UN reports discovery of bodies in E. Timor
UN reports discovery of bodies in E. Timor
UNITED NATIONS (Reuters): A mass grave site was discovered in
East Timor, possibly containing more than 50 people, while divers
found the remains of more bodies at the bottom of a lake, the
United Nations reported on Monday.
UN military observers confirmed 18 burial places in the
enclave of Oecussi-Ambeno, which is surrounded by Indonesian West
Timor territory. Some of the graves contained more than one body,
UN spokesman Fred Eckhard said.
He said villagers reported the graves contained the bodies of
more than 50 people who had been fleeing pro-Jakarta gangs or
militia "when they were captured by the militia and shot on Sept.
10." Others put the numbers at more than 65 dead.
A spokesman for the Australian Defense Ministry, whose troops
dominate an international force in East Timor, reported from the
East Timor capital, Dili, that 14 bodies had been uncovered to
date.
Pro-Jakarta militia conducted a scorched-earth policy of
killing, looting and burning to protest an Aug. 30 ballot in
which East Timorese voted overwhelmingly for independence from
Indonesia. Peacekeepers have so far found some 200 bodies.
Separately, Eckhard said Australian divers, acting on a tip
from local people, found human remains at the bottom of a lake in
the Liquica district, once a stronghold of the militia.

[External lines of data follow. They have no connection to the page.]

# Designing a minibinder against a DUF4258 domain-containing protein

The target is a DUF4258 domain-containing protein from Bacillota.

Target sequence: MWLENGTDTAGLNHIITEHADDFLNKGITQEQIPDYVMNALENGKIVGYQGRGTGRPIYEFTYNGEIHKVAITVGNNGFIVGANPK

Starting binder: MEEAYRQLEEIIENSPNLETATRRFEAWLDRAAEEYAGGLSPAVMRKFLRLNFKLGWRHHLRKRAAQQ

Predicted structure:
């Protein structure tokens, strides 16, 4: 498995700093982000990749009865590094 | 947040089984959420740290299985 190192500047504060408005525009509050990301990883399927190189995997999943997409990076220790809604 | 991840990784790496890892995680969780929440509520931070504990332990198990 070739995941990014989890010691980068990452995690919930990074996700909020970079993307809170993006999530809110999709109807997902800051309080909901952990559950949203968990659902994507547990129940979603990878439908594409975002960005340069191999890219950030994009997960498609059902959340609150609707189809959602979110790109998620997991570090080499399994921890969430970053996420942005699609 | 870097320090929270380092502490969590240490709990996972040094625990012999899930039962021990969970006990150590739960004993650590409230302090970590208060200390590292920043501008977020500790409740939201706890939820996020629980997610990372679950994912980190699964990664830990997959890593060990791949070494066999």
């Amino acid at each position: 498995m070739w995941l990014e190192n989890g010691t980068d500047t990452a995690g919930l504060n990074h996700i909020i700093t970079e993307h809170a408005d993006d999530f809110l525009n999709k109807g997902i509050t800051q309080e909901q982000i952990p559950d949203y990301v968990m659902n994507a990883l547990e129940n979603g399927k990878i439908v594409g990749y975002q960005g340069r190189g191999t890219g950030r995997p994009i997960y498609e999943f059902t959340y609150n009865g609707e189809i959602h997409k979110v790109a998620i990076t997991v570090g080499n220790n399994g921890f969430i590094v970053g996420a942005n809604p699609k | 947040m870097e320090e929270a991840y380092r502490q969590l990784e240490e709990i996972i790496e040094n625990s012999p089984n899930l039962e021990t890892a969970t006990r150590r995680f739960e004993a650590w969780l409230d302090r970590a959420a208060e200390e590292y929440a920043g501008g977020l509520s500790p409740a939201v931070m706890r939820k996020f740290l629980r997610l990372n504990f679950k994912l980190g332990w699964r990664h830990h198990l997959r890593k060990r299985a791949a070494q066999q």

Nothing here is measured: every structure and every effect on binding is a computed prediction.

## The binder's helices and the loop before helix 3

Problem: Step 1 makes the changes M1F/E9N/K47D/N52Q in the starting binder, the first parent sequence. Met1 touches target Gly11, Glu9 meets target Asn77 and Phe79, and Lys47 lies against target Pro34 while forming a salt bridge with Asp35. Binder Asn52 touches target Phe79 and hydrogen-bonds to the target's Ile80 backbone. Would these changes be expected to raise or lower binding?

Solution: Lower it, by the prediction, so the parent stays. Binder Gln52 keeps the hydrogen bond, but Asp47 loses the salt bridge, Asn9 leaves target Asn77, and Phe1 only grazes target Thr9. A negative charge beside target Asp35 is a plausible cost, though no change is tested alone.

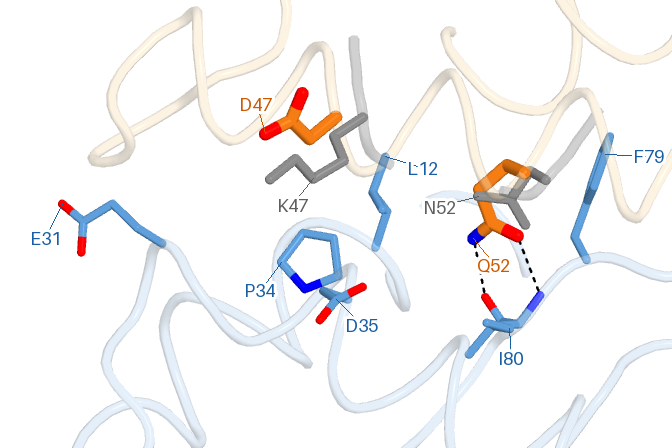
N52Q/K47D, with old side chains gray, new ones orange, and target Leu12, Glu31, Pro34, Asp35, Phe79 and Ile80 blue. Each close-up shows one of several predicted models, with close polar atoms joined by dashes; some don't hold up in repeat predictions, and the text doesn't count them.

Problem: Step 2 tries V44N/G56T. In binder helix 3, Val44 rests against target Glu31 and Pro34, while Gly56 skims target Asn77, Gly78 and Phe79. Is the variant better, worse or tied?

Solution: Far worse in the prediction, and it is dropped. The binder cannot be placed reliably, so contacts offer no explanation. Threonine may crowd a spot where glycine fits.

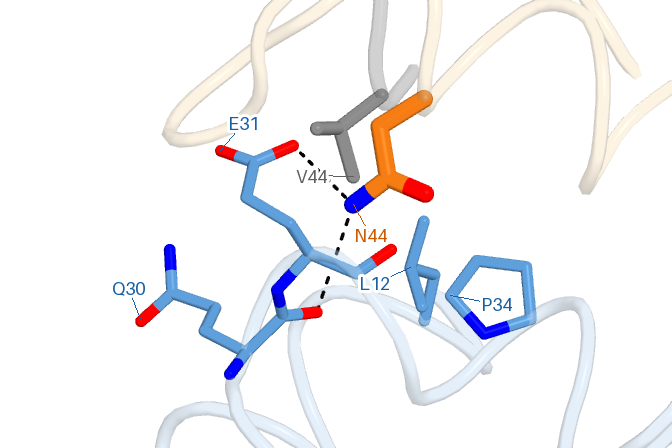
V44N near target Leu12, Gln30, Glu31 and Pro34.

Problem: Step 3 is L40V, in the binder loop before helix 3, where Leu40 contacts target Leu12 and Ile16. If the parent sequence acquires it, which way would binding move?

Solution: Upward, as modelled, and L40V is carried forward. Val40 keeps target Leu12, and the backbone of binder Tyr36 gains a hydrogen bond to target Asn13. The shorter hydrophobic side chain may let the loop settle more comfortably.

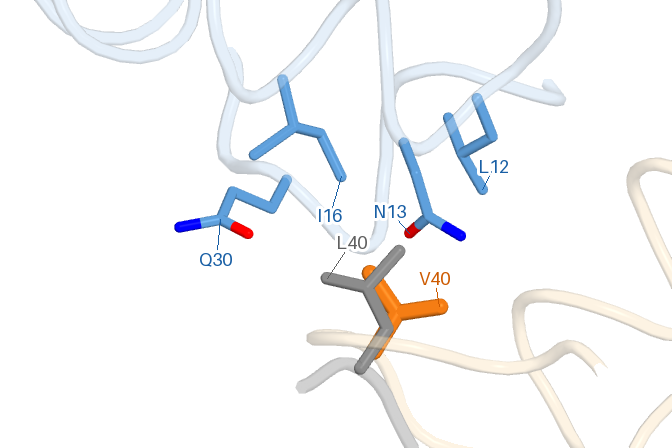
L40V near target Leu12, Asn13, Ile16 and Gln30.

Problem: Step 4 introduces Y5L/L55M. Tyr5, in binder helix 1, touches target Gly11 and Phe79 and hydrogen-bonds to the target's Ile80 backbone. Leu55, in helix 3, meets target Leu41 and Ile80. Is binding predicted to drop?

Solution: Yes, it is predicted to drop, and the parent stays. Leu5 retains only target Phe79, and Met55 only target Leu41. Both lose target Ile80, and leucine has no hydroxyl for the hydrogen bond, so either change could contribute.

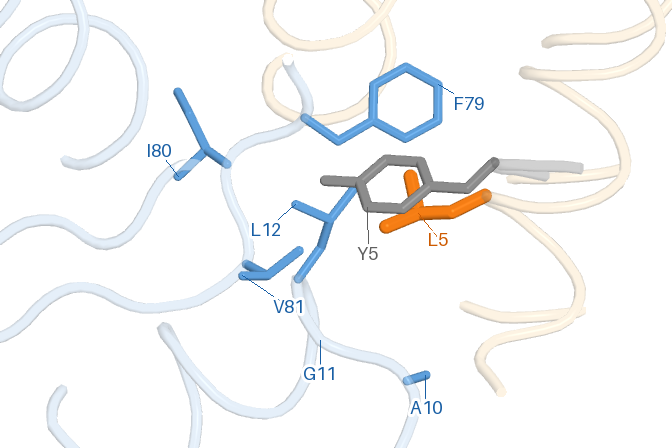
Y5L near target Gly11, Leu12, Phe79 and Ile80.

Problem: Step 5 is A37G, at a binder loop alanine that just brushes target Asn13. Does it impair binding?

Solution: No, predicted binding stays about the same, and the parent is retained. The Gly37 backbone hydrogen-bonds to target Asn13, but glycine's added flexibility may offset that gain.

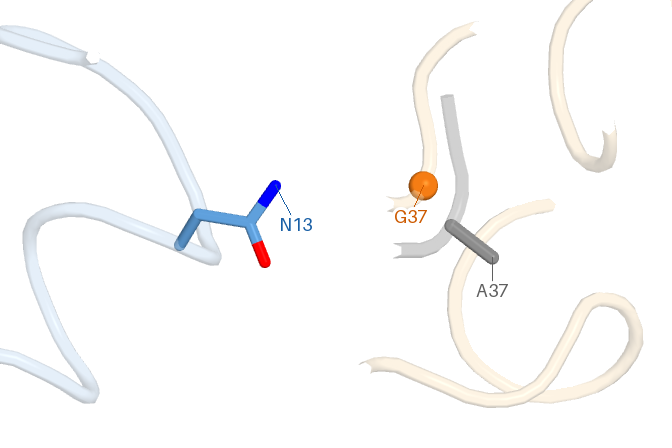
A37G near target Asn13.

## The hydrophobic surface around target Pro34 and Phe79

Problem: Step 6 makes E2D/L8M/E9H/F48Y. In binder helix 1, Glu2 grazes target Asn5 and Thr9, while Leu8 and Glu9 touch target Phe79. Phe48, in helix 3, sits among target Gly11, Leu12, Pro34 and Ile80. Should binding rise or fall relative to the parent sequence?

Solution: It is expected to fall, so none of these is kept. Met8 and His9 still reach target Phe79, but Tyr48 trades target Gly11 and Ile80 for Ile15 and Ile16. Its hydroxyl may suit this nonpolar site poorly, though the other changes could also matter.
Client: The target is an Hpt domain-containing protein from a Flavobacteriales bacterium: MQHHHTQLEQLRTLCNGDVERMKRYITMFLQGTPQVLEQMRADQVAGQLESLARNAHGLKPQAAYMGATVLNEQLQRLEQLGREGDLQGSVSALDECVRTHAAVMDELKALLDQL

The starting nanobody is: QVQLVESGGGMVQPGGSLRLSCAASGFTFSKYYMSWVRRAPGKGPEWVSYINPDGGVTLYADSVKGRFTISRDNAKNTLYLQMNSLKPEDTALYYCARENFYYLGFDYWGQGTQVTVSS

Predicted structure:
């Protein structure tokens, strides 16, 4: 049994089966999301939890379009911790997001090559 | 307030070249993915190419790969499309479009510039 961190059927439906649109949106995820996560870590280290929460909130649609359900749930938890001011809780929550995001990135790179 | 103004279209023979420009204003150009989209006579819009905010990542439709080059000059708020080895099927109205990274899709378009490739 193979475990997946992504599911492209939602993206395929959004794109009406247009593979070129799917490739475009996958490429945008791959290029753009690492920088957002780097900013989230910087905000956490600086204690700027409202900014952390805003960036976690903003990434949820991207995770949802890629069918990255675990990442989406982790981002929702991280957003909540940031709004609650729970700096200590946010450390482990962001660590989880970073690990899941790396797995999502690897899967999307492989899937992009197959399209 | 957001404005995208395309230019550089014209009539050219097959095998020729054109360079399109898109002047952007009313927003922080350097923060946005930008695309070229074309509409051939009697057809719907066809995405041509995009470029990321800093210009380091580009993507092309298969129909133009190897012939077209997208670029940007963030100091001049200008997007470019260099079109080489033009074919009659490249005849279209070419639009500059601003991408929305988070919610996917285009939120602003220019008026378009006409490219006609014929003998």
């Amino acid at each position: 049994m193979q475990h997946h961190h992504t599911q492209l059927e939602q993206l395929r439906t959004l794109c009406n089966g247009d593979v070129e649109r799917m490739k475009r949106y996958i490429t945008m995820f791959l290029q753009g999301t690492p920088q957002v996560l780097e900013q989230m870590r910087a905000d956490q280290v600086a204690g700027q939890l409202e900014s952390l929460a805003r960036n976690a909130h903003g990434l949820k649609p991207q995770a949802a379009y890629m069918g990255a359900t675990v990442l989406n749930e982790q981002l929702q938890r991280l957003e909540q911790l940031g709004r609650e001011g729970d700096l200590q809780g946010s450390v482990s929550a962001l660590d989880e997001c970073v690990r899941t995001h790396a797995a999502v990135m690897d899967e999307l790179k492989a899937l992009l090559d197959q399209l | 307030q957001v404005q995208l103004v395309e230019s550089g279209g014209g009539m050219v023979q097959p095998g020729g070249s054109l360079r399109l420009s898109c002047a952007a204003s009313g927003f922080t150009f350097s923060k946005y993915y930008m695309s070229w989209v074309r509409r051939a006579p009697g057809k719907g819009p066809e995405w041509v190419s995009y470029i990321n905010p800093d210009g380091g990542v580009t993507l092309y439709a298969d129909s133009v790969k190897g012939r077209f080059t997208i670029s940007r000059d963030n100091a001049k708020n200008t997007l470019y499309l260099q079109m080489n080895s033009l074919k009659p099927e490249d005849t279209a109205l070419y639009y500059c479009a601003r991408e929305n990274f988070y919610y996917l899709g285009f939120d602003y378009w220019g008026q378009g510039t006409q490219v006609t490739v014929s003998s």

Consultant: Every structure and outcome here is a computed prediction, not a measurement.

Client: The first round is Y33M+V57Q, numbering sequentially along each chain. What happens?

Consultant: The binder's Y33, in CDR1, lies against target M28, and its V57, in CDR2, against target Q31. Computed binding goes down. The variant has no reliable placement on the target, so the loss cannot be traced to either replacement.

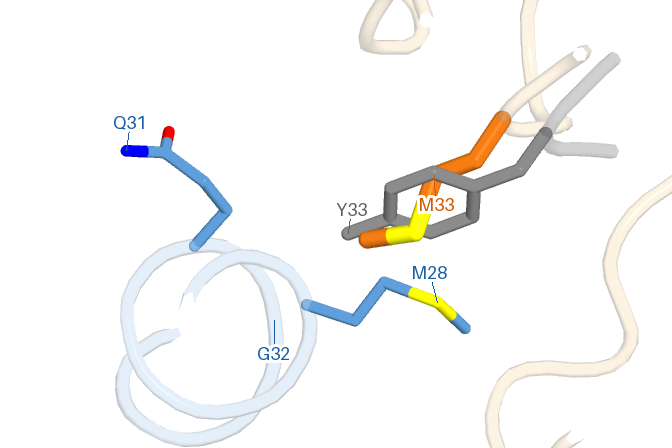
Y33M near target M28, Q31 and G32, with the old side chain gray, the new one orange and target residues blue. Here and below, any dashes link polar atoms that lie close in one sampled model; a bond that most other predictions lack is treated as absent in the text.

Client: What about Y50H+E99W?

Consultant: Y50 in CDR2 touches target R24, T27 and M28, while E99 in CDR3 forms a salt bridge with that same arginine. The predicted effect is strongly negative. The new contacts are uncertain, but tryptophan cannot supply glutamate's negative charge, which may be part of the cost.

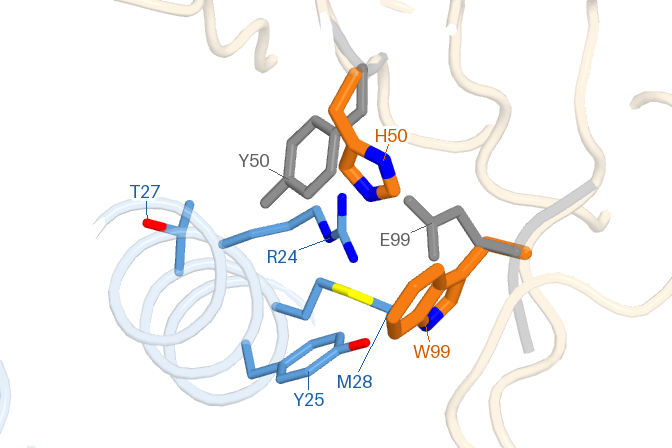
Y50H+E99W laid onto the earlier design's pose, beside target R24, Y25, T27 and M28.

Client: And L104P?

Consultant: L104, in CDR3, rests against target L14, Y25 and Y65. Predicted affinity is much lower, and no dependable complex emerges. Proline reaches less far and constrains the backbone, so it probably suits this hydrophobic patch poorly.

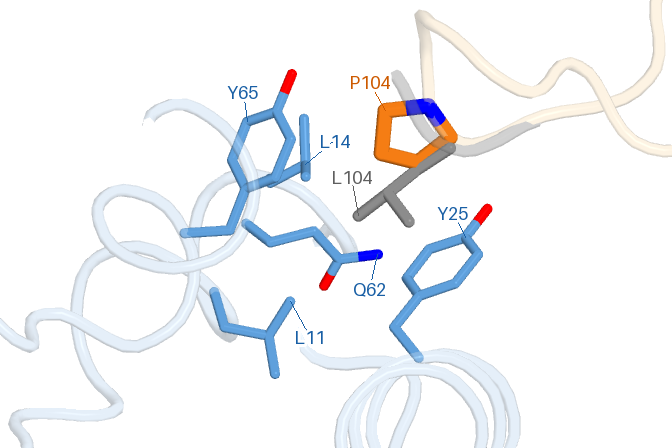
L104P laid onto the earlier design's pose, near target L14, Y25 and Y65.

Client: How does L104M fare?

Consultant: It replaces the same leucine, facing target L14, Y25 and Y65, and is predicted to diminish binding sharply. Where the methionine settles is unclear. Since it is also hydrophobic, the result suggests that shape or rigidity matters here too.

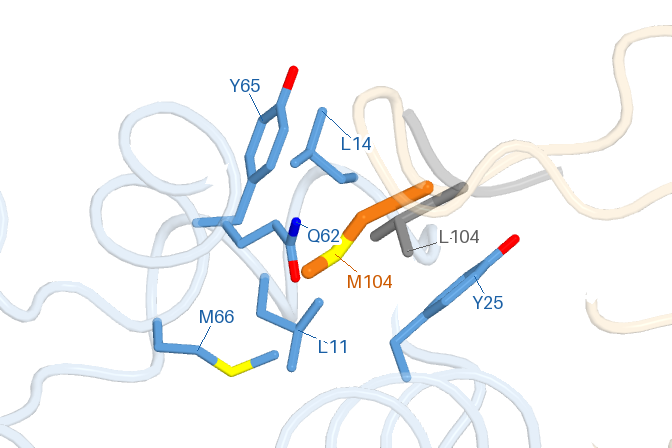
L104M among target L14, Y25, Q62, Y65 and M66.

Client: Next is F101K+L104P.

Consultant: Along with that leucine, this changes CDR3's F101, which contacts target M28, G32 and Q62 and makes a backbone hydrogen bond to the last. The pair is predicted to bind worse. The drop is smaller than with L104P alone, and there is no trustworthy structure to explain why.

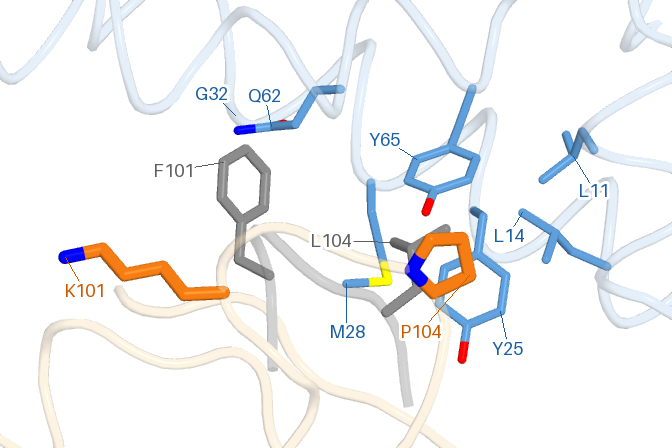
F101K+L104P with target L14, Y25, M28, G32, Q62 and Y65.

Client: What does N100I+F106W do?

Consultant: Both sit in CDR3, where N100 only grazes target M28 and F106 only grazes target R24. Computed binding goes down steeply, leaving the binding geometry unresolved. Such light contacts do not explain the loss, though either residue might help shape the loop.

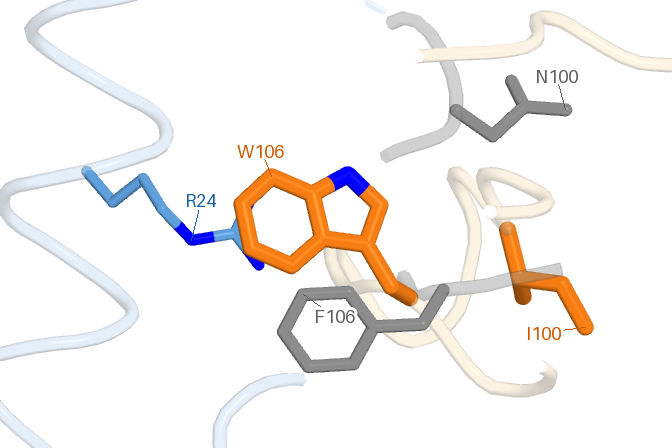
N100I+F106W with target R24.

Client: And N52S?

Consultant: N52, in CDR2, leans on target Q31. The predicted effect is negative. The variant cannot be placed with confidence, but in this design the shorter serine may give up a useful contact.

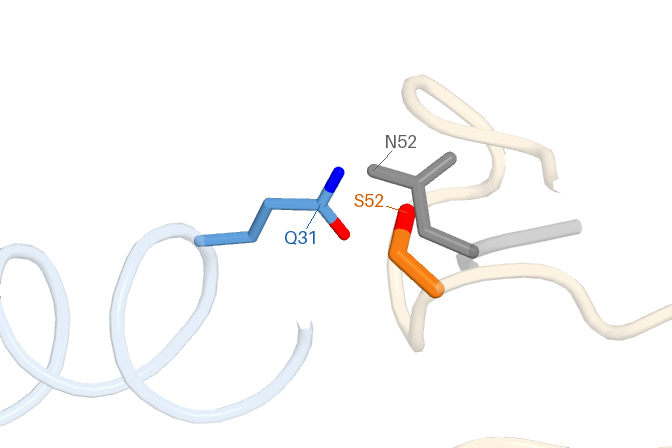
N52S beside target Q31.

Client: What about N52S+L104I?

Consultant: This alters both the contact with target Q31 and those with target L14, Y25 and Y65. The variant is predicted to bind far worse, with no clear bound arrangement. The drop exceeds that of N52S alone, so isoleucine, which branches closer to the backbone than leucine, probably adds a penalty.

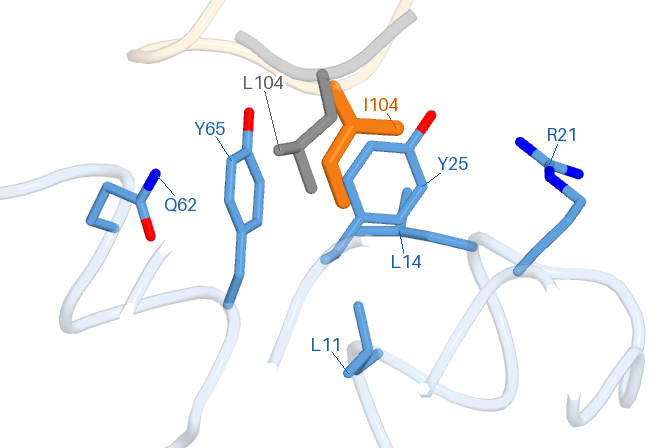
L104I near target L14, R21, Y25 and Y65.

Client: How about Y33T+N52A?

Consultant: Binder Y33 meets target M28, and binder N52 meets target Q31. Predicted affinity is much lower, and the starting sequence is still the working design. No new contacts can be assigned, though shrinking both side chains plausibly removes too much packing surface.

He gave no estimate of how many corpses were discovered but
Australian sources reported about a dozen bodies dumped in a lake
at Maubura. They may have been killed last April when at least 25
parishioners were hacked to death by the militia at Liquica's
Roman Catholic Church.
The killings in the enclave of Oecussi, also known as Ambeno,
were reported in October by East Timor's independence leader,
Xanana Gusmao, who said as many as 65 people were allegedly
murdered in attacks by the militia and the Indonesian army.